Township in Pennsylvania, US

West Pike Run Township is a township in Washington County, Pennsylvania, United States. The population was 1,542 at the 2020 census.

Historical population
| Census | Pop. | Note | %± |
| 2000 | 1,925 |  | — |
| 2010 | 1,587 |  | −17.6% |
| 2020 | 1,542 |  | −2.8% |
| 2025 (est.) | 1,504 |  | −2.5% |
U.S. Decennial Census

==Geography==
According to the United States Census Bureau, the township has a total area of 16.3 square miles (42.2 km^{2}), all of it land. There is one small stream that flows through the area. It is called Pike Run. Most of the land is either forested or developed through agriculture. Most of the farms are shut down dairy farms that have converted to beef cattle farms. There is only one operating dairy farm left in the townships. There are no major businesses or populated areas in West Pike Township.

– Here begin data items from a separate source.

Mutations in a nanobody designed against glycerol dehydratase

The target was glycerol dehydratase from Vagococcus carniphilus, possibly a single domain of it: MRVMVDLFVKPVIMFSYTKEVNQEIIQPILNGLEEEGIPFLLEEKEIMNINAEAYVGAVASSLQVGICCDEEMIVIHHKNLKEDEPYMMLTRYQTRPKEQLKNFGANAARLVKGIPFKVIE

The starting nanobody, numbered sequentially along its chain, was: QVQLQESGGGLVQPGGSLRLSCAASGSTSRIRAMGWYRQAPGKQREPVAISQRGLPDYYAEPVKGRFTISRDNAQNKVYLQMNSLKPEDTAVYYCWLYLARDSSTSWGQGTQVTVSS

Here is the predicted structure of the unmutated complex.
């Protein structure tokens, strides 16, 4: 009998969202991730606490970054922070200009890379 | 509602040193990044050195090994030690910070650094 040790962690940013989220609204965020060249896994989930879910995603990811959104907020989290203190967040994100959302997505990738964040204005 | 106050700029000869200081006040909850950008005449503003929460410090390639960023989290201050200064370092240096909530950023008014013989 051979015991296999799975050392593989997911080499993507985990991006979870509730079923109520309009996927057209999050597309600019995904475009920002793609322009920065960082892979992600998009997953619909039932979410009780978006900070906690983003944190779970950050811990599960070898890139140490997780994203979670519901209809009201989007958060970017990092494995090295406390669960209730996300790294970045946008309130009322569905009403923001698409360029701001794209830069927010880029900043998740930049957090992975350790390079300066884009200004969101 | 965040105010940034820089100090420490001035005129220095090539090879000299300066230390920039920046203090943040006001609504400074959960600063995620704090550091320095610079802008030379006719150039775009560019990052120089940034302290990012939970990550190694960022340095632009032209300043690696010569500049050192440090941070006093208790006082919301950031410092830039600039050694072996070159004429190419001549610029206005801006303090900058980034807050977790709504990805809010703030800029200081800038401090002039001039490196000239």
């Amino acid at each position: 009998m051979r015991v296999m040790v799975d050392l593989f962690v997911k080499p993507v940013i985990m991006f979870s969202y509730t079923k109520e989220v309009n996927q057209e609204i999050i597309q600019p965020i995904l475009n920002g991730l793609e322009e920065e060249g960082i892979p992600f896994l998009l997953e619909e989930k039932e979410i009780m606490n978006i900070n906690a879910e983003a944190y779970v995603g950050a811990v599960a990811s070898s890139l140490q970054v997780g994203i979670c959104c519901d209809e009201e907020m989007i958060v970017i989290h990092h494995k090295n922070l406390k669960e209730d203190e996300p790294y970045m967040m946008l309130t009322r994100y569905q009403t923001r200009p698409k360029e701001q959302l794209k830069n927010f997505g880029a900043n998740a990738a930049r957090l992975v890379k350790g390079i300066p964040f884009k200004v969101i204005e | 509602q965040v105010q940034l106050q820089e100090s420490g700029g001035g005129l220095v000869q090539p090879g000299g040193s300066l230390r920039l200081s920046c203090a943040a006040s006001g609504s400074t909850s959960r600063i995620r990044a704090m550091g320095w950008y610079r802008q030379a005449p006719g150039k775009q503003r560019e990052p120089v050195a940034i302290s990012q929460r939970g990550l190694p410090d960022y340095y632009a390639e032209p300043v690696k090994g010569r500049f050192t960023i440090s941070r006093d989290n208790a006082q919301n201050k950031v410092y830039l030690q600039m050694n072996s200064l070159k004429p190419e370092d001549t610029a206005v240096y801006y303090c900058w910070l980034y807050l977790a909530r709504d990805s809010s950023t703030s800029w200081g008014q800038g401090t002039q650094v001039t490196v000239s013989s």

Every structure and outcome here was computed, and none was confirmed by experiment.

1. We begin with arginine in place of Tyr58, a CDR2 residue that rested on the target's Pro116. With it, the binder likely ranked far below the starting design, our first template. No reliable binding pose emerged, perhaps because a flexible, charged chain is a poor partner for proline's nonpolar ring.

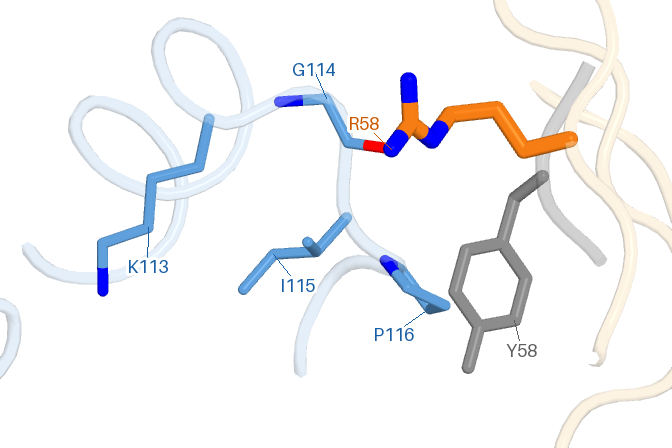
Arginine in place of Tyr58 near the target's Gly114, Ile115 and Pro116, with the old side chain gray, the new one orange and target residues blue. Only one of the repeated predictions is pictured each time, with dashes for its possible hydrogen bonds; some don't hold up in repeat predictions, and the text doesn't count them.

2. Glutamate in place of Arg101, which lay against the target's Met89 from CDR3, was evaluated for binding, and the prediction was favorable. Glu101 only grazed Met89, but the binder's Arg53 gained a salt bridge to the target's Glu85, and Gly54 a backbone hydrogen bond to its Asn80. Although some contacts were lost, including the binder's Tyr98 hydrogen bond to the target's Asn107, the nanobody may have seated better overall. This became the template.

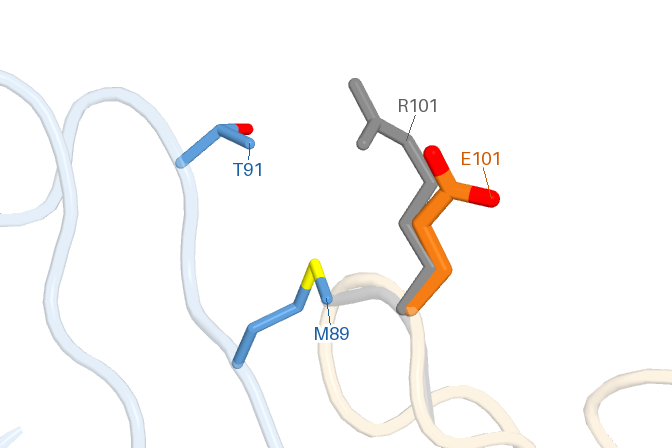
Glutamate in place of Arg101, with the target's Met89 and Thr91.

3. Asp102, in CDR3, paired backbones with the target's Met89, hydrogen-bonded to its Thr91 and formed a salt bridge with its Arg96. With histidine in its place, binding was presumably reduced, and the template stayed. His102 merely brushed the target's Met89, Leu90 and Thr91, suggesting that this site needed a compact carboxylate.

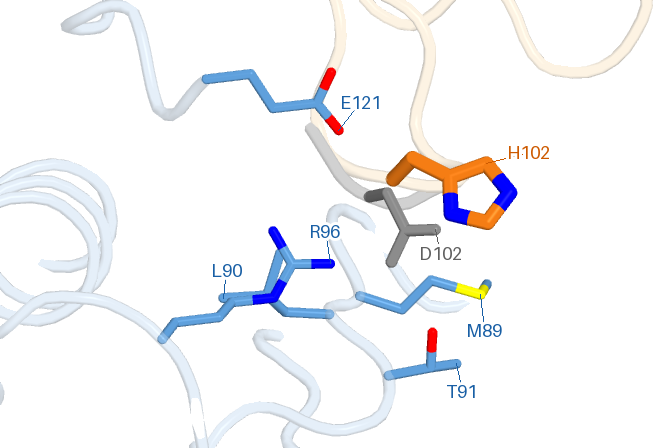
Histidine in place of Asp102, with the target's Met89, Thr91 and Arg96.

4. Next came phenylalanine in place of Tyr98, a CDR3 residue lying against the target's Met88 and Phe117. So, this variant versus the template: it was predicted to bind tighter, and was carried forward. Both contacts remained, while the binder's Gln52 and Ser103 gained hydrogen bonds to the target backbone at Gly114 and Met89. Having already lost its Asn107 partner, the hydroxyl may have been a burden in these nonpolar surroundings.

==Surrounding neighborhoods==
West Pike Run Township has seven borders, including Fallowfield to the north, California to the east, Centerville to the south, Beallsville to the southwest, Somerset Township to the west, Ellsworth to the northwest, and Bentleyville to the north-northwest

==Demographics==
At the 2000 census, there were 1,226 people, 574 households, and 364 families in the township. The population density was 75.2 PD/sqmi. There were 524 housing units at an average density of 50.6 /sqmi. The racial makeup of the township was 94.03% White, 0.95% African American, 0.92% Native American, 0.36% Asian, 0.05% Pacific Islander, and 1.19% from two or more races. Hispanic or Latino of any race were 0.73%.

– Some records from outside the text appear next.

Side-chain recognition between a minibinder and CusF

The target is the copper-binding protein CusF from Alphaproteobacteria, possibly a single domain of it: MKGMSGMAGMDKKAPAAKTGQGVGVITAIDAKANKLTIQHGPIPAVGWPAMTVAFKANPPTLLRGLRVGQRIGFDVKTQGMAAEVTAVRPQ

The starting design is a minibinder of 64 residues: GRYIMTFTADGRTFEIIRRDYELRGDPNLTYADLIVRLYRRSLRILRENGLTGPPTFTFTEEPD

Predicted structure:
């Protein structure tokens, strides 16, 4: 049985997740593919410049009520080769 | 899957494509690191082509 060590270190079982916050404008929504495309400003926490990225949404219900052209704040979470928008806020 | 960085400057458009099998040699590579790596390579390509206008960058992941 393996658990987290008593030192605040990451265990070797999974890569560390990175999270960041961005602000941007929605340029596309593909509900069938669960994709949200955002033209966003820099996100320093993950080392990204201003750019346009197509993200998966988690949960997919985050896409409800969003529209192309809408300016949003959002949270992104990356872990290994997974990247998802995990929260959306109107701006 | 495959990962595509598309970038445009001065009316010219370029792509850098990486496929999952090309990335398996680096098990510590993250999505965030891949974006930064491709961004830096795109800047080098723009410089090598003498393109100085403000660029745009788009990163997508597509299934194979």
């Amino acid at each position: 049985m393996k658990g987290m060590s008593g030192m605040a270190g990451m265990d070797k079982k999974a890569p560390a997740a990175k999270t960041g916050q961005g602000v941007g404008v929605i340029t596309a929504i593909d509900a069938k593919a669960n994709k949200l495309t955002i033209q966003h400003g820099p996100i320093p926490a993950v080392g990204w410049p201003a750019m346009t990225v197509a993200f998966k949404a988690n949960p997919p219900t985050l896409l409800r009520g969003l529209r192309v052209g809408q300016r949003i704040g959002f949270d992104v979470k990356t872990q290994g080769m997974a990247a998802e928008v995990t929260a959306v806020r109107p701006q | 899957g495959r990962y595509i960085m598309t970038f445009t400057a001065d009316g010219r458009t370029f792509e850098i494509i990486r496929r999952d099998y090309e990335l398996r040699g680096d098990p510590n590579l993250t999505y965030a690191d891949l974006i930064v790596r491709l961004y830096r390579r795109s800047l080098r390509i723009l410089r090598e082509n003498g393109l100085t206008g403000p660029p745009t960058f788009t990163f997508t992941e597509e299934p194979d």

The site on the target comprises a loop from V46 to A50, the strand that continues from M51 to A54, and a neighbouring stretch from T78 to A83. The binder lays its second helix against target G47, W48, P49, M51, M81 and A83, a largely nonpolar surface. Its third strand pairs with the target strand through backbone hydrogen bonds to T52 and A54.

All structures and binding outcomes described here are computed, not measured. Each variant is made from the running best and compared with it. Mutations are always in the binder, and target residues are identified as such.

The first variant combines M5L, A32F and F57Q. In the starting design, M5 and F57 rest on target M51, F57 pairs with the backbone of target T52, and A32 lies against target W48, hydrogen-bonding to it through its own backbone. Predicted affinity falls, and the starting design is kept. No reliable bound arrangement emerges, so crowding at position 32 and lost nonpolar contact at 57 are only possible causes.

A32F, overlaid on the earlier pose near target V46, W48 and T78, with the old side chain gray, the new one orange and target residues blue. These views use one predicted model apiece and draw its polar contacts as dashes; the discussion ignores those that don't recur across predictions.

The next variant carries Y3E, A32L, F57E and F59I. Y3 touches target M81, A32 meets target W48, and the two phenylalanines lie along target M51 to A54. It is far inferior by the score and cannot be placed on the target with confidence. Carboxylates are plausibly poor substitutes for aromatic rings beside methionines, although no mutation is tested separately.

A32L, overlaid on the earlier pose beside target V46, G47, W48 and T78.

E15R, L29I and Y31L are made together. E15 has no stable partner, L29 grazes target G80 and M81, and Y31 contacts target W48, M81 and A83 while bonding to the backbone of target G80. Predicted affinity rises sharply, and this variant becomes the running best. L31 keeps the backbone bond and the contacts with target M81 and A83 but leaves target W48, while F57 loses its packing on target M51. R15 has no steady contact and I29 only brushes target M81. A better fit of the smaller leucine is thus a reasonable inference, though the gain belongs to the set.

Of the 274 households, 29.3% had children under the age of 18 living with them, 55.0% were married couples living together, 12.8% had a female householder with no husband present, and 27.1% were non-families. 24.2% of households were one person and 11.2% were one person aged 65 or older. The average household size was 2.49 and the average family size was 2.93.

The age distribution was 21.5% under the age of 18, 9.1% from 18 to 24, 26.2% from 25 to 44, 26.2% from 45 to 64, and 17.0% 65 or older. The median age was 41 years. For every 100 females, there were 97.6 males. For every 100 females age 18 and over, there were 94.2 males.

The median household income was $32,069 and the median family income was $37,024. Males had a median income of $38,274 versus $28,403 for females. The per capita income for the township was $15,988. About 12.0% of families and 13.9% of the population were below the poverty line, including 22.2% of those under age 18 and 7.3% of those age 65 or over.